天宝十年(751年)秋,已过半百的李白开始了北上之路。他从河南开封出发,一路经过相州、洺州、魏州、深州,最终到达幽州,前前后后走了一年的时间。当天宝十一年(752年)仲秋时节,李白出现在幽州的时候,他的心绪是十分复杂的。

有些学者根据李白在《经乱离后,天恩流夜郎,忆旧游书怀赠江夏韦太守良宰》中写有“桀犬尚吠尧,匈奴笑千秋。中夜四五叹,常为大国忧”的诗句,便认为李白很早就揭示出安禄山有野心。其实此诗创作于肃宗乾元二年(759年),李白被流放夜郎,所幸中途被赦回。当他得知自己的好友、江夏太守韦良宰即将入京述职时,便写了首八百余字的长诗来自述生平,希望得到朝廷的信任。在此情形下写成的作品,并不能说明李白初入幽州时的想法。
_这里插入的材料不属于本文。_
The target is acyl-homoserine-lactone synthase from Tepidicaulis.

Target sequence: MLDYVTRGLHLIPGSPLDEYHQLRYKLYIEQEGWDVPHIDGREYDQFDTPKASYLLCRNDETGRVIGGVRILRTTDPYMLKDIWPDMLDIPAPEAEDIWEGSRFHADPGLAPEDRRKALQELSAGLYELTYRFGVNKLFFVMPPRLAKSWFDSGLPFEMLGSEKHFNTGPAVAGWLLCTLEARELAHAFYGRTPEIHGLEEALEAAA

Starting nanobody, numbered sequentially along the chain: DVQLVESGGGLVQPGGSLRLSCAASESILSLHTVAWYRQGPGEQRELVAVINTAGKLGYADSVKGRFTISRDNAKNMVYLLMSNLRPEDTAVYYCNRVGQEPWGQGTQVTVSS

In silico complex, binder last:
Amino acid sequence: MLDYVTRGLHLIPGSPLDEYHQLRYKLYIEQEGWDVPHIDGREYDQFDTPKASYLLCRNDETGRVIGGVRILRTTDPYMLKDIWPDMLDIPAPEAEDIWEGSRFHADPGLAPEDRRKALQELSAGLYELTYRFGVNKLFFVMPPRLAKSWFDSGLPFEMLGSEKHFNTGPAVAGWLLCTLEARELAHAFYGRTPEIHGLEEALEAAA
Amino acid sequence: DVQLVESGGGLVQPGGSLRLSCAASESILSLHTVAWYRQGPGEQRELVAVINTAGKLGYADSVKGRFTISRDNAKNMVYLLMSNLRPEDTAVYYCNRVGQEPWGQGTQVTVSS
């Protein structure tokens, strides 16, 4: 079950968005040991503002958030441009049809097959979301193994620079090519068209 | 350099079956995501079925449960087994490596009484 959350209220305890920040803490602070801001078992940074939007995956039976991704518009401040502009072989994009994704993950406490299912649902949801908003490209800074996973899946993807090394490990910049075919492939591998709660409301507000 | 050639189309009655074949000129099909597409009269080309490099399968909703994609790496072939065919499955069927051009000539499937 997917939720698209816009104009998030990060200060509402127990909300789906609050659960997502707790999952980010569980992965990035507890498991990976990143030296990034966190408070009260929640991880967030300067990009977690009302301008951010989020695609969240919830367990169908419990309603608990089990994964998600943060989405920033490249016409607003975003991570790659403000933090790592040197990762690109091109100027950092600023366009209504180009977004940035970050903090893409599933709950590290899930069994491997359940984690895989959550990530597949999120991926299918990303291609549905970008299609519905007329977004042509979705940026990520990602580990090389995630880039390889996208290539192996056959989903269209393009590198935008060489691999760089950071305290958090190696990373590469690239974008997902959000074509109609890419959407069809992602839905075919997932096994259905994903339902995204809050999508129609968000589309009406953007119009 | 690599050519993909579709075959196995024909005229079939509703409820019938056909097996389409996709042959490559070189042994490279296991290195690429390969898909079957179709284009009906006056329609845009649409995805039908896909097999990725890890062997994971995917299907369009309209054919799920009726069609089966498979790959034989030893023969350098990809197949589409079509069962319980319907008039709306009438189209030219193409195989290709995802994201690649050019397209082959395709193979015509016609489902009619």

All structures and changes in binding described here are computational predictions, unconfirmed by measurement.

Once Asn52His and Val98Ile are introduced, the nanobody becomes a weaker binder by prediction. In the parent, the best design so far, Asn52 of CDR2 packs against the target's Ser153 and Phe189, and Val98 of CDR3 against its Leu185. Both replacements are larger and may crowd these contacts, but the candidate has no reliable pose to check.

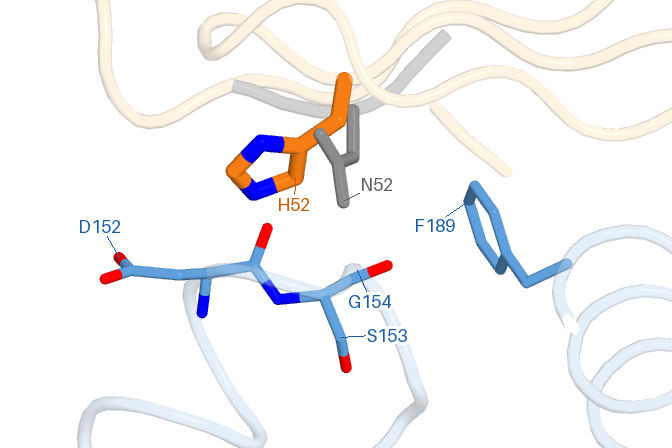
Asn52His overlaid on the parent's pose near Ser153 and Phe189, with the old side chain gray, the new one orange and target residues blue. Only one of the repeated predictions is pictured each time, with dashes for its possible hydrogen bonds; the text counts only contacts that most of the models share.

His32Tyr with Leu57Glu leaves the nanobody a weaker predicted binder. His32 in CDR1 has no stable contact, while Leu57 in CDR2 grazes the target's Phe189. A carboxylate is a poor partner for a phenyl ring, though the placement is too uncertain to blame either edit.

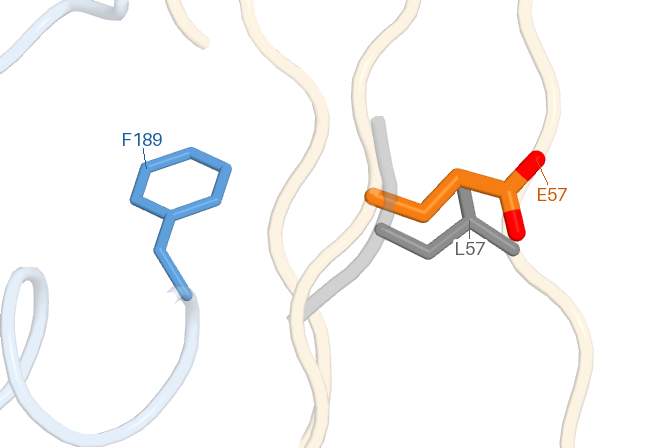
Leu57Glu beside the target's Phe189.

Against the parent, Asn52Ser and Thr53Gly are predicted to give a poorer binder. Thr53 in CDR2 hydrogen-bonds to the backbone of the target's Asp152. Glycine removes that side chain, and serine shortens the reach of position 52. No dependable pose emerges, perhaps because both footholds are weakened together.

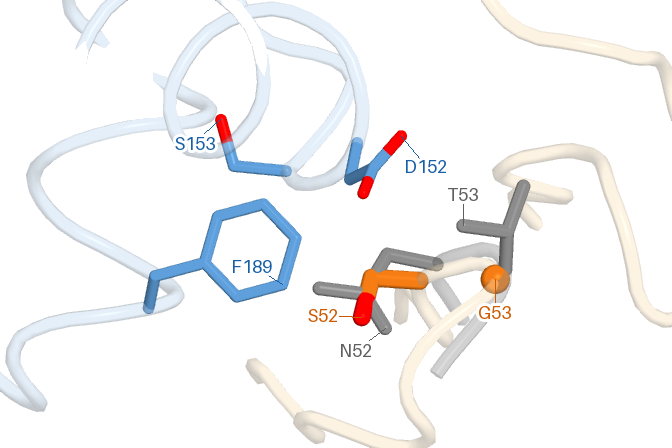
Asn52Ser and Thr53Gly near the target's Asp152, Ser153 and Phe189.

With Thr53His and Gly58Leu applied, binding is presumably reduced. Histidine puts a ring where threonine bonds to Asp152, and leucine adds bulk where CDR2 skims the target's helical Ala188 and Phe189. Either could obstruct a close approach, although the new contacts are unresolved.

对于安禄山麾下的幽燕军人集团,李白到底抱有怎样的态度?他喜欢、欣赏、赞叹,还是警惕、忧虑、害怕?从他留下的诗文中,似乎更倾向于前者。李白或没有将安禄山控制的幽州当作朝廷的隐患,反而视其为施展拳脚的重要舞台。

在李白创作的《幽州胡马客歌》中,是如此描绘“胡马客”的:“幽州胡马客,绿眼虎皮冠。笑拂两只箭,万人不可干。弯弓若转月,白雁落云端。双双掉鞭行,游猎向楼兰。”这样的幽州“胡马客”,或与李白心目中快意恩仇的侠士形象相去不远。一股来自边地的粗犷豪迈且质朴的生命力量,毕竟要比长安城内那些精致利己主义者强得多。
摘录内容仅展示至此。